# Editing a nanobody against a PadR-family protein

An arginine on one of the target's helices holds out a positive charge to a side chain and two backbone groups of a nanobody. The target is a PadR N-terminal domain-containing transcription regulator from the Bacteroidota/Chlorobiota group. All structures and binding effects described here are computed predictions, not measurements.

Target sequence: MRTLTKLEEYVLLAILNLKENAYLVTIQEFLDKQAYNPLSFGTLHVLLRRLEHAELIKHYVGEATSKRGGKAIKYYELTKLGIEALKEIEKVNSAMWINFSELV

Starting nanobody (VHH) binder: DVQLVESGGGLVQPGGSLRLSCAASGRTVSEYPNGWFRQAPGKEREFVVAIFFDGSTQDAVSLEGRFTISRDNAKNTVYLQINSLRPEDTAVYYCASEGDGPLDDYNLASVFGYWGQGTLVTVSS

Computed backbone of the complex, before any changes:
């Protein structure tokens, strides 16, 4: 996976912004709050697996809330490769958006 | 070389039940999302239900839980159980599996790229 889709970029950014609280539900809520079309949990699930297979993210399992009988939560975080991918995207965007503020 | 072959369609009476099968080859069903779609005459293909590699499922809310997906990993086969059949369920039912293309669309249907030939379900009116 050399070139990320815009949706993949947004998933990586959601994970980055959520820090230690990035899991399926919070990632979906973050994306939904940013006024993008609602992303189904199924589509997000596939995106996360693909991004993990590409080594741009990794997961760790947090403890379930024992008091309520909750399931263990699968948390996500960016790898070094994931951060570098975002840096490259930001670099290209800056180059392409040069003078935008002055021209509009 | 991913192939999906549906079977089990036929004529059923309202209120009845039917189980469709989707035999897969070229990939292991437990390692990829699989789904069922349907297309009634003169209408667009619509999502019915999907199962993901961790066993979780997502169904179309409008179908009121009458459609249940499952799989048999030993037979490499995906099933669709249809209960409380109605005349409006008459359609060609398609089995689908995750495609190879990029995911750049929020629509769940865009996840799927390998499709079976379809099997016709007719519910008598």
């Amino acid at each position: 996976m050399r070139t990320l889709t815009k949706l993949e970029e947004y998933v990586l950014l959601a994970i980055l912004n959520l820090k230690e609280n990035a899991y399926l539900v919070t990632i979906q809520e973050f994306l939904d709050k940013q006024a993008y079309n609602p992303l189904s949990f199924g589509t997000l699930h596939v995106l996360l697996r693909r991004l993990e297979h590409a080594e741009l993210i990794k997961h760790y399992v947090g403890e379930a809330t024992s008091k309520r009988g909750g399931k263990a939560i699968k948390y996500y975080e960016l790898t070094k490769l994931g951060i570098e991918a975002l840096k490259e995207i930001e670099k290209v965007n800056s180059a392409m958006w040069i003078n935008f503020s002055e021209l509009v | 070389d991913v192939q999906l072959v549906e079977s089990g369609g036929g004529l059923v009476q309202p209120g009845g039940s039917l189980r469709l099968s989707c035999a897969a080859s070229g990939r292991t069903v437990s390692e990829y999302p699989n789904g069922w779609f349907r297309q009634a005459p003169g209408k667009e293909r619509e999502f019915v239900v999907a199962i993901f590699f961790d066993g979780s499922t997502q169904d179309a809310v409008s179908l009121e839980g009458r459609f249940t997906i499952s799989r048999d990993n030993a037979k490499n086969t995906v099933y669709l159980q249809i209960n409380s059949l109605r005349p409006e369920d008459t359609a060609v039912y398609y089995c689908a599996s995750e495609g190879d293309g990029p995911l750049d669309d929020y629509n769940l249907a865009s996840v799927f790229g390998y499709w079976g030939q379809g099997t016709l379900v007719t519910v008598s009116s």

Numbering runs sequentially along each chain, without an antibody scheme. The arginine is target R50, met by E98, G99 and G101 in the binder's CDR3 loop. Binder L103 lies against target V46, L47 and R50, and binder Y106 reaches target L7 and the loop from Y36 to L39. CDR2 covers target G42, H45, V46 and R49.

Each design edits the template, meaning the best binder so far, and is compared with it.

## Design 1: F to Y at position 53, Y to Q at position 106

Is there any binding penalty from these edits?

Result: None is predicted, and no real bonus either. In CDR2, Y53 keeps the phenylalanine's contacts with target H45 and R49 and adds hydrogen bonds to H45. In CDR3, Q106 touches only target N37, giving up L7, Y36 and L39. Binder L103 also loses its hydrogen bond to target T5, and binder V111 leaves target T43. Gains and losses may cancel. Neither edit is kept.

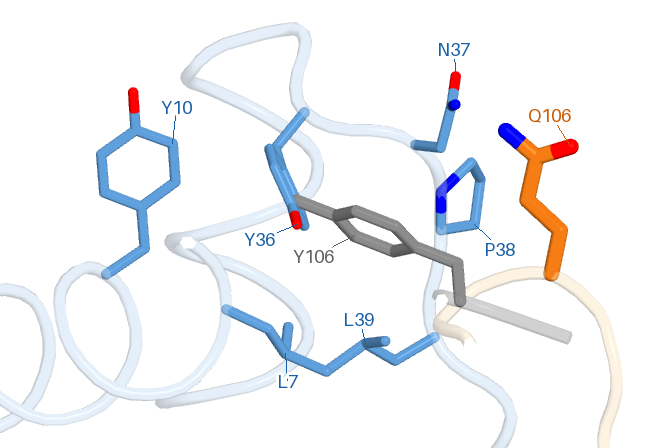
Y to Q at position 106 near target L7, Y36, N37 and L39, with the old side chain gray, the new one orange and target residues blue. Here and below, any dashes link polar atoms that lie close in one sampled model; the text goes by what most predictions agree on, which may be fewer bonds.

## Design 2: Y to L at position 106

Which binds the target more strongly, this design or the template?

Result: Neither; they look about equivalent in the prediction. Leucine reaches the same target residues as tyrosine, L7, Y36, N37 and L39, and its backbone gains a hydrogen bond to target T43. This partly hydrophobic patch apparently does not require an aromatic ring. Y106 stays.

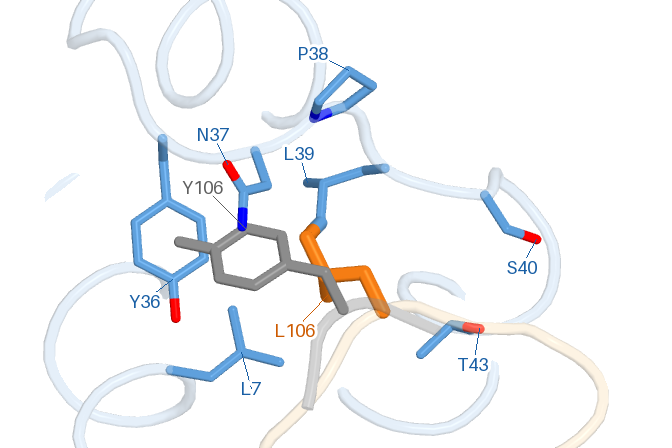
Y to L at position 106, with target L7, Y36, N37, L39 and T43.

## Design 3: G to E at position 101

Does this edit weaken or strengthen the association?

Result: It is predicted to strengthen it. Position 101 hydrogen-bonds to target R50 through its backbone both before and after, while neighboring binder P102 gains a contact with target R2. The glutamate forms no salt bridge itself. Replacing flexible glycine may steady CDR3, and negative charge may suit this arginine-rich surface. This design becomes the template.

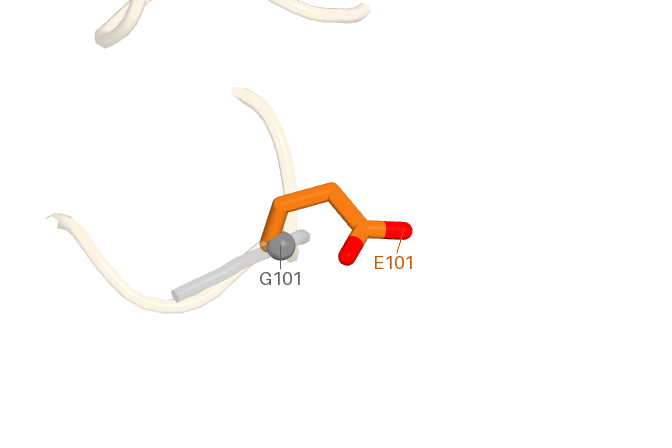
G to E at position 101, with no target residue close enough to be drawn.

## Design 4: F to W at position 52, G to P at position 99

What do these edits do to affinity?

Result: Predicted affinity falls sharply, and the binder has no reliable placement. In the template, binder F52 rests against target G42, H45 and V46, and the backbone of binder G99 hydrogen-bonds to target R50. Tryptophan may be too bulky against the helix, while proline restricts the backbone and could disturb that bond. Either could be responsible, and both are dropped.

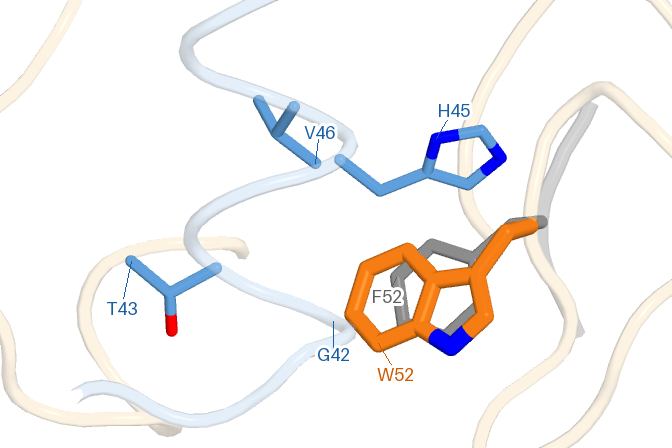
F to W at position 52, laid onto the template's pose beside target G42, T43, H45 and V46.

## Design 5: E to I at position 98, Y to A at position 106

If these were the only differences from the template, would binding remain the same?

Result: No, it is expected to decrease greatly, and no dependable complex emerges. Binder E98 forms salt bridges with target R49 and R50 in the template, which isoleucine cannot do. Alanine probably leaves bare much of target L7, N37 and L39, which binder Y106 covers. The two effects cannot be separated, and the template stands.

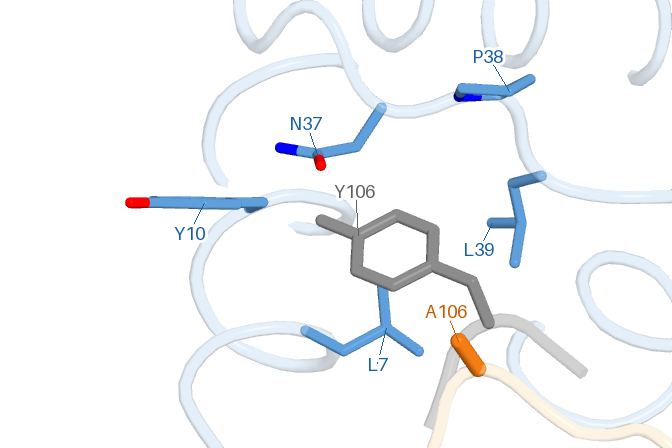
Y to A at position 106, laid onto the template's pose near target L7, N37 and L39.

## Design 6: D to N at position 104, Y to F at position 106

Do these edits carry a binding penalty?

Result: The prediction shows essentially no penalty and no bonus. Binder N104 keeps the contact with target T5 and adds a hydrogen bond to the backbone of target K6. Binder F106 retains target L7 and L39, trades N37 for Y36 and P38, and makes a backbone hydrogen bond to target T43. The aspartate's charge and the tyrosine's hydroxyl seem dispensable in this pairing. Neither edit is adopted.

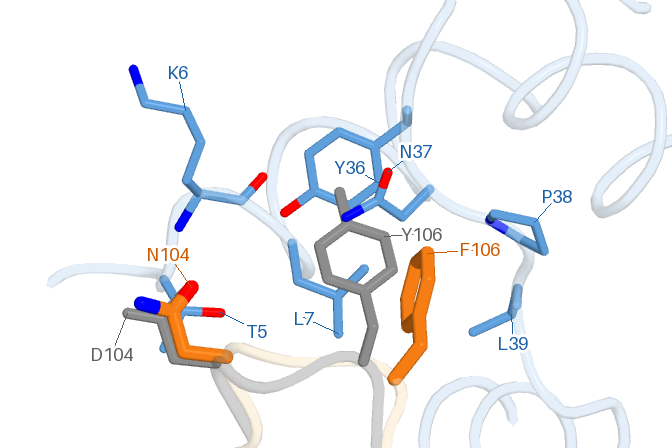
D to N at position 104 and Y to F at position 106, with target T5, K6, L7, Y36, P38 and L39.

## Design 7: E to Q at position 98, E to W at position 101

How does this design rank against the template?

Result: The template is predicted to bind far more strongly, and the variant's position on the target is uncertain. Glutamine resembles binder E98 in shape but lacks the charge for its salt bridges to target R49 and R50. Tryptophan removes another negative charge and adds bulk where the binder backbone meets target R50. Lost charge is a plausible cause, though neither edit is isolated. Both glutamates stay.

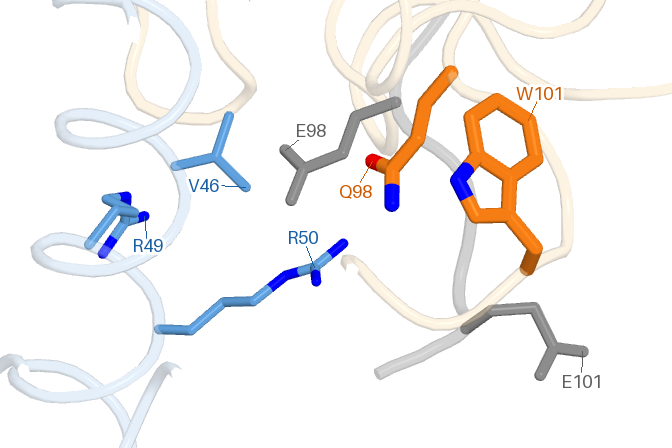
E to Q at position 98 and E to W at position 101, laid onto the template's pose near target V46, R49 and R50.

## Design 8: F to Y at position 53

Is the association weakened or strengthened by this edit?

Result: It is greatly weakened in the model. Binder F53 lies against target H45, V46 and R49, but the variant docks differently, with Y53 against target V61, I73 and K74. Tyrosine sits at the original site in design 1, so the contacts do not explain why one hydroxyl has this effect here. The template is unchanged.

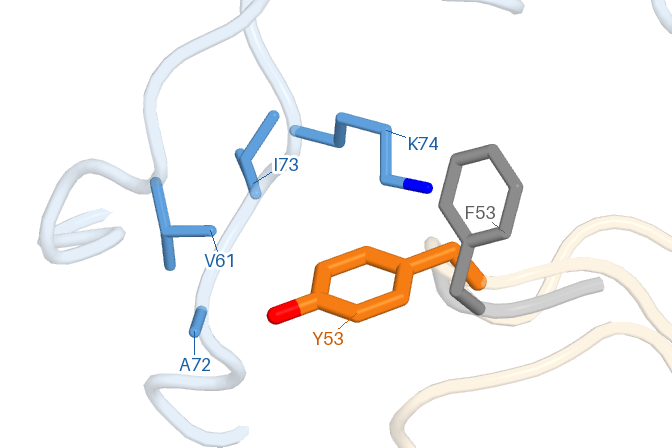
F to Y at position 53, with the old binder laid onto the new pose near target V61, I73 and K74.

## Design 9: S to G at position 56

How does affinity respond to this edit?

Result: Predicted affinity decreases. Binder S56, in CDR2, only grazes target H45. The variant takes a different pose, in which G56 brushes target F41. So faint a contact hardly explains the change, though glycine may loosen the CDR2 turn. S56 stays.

════════

Scan the listing above and tally the lines that include the string "predictions". Write the total and nothing more.

2